What needs to be done: Copy each line below that has "text".

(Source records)
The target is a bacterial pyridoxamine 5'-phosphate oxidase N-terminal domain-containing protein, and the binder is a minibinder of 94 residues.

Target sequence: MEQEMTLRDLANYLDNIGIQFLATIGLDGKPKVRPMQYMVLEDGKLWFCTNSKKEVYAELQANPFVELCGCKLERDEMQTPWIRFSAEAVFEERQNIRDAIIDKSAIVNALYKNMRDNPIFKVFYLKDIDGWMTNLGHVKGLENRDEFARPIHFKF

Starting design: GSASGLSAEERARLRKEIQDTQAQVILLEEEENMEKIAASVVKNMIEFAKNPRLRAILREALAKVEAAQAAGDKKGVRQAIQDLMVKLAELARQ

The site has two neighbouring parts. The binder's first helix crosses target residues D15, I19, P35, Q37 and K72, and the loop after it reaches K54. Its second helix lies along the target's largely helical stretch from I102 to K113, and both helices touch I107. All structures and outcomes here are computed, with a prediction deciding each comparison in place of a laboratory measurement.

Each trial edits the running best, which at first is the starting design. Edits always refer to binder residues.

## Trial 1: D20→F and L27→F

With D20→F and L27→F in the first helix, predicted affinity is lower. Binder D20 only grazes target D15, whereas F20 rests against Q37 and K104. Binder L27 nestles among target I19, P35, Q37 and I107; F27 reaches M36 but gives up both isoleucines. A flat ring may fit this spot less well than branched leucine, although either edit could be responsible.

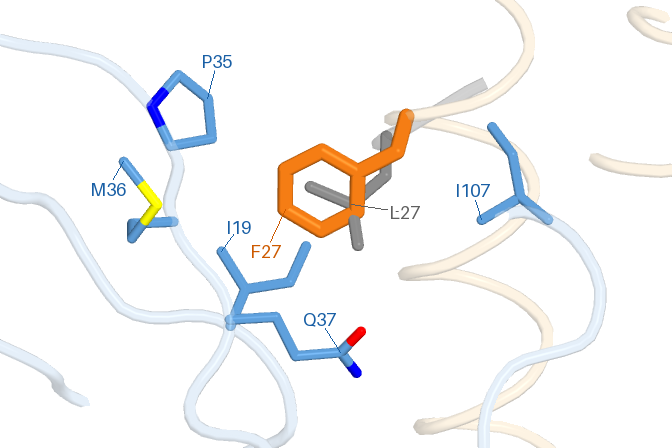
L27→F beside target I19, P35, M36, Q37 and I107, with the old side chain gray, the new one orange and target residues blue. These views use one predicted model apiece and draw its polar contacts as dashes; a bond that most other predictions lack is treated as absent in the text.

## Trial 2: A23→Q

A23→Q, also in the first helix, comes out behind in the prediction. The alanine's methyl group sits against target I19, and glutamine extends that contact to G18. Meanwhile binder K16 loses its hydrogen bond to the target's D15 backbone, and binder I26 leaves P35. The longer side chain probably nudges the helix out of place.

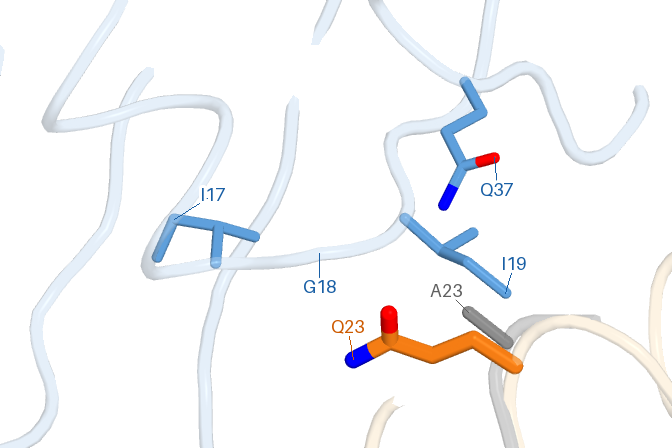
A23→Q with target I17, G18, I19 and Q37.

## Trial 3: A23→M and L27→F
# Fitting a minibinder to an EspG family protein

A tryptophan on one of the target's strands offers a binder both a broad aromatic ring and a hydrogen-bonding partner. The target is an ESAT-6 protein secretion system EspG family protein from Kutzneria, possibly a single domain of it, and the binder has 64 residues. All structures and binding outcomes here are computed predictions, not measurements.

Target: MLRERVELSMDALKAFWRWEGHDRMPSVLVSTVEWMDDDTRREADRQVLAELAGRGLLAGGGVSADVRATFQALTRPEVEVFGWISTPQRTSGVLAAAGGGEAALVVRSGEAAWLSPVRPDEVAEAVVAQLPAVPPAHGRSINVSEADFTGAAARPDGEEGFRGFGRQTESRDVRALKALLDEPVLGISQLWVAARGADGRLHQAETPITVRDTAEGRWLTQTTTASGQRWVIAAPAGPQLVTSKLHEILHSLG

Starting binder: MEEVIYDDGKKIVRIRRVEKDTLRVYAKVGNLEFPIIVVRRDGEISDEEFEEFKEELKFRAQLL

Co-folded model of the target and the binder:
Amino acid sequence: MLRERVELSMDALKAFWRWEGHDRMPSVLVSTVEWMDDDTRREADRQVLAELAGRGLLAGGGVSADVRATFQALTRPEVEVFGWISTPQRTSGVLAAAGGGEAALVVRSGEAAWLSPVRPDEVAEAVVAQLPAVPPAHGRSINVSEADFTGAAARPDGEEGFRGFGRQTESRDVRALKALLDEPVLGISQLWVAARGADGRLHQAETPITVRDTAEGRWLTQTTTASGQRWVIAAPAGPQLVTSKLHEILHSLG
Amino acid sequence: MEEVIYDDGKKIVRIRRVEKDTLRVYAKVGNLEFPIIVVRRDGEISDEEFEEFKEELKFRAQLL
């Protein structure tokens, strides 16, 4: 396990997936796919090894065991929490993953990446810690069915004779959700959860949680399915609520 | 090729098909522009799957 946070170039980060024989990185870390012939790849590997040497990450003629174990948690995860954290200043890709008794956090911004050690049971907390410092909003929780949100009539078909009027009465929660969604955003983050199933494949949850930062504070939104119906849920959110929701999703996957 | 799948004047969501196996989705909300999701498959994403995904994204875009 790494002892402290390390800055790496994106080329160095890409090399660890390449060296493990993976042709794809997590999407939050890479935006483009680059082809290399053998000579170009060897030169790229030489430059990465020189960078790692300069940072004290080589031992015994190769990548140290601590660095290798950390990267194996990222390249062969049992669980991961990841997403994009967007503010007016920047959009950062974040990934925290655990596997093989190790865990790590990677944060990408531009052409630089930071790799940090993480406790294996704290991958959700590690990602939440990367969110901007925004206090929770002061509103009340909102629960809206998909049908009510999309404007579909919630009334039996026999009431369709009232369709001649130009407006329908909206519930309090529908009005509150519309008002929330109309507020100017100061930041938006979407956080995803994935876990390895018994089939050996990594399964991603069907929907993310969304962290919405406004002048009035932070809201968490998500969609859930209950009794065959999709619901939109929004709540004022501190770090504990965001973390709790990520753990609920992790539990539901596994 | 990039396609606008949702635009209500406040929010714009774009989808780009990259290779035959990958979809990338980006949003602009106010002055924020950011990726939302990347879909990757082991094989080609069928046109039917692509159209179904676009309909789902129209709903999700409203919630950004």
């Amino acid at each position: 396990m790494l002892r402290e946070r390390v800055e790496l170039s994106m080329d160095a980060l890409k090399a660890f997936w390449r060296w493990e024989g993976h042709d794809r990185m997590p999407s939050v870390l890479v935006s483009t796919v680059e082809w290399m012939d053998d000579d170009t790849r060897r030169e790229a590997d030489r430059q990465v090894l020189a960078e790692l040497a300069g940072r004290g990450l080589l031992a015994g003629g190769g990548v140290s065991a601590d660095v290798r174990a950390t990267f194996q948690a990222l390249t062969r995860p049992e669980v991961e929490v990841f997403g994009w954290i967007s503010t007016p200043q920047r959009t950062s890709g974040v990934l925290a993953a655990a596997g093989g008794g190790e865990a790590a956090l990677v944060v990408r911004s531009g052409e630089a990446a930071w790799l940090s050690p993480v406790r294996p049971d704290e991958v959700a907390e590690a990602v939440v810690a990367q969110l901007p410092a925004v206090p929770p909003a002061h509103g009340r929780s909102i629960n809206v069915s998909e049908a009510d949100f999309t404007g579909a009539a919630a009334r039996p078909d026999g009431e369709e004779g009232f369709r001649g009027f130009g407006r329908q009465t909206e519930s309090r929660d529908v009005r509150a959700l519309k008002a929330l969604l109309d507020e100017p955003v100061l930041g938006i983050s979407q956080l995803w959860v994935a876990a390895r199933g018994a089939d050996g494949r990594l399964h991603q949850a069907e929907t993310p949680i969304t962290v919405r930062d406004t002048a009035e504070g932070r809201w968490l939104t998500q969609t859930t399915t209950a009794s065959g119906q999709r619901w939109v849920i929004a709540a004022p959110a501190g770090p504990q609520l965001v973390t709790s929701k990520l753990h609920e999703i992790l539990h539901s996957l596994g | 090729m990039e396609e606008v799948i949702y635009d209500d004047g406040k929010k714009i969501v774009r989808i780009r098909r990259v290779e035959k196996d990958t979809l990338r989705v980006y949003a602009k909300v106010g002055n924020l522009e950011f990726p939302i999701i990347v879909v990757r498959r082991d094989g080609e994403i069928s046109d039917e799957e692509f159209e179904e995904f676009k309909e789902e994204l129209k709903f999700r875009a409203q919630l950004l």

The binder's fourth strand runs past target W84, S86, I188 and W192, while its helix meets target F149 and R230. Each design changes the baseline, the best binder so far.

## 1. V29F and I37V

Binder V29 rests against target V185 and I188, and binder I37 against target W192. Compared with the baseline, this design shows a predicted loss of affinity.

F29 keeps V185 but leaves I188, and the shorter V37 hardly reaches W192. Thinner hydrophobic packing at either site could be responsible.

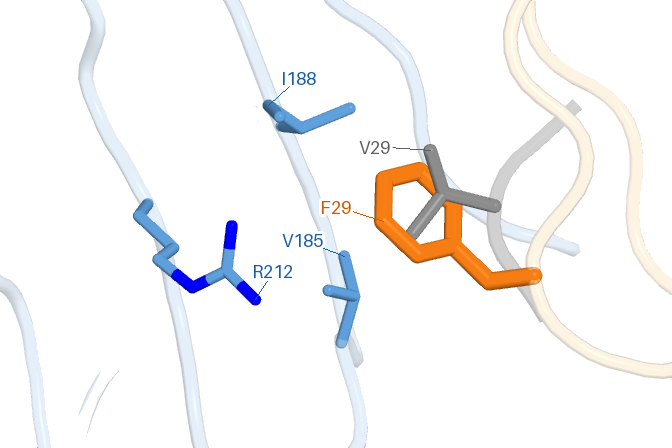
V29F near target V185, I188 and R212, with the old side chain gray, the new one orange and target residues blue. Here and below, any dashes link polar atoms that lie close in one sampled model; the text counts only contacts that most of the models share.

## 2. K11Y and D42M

Solution below:
L27→F beside target I19, P35, M36, Q37 and I107, with the old side chain gray, the new one orange and target residues blue. These views use one predicted model apiece and draw its polar contacts as dashes; a bond that most other predictions lack is treated as absent in the text.
V29F near target V185, I188 and R212, with the old side chain gray, the new one orange and target residues blue. Here and below, any dashes link polar atoms that lie close in one sampled model; the text counts only contacts that most of the models share.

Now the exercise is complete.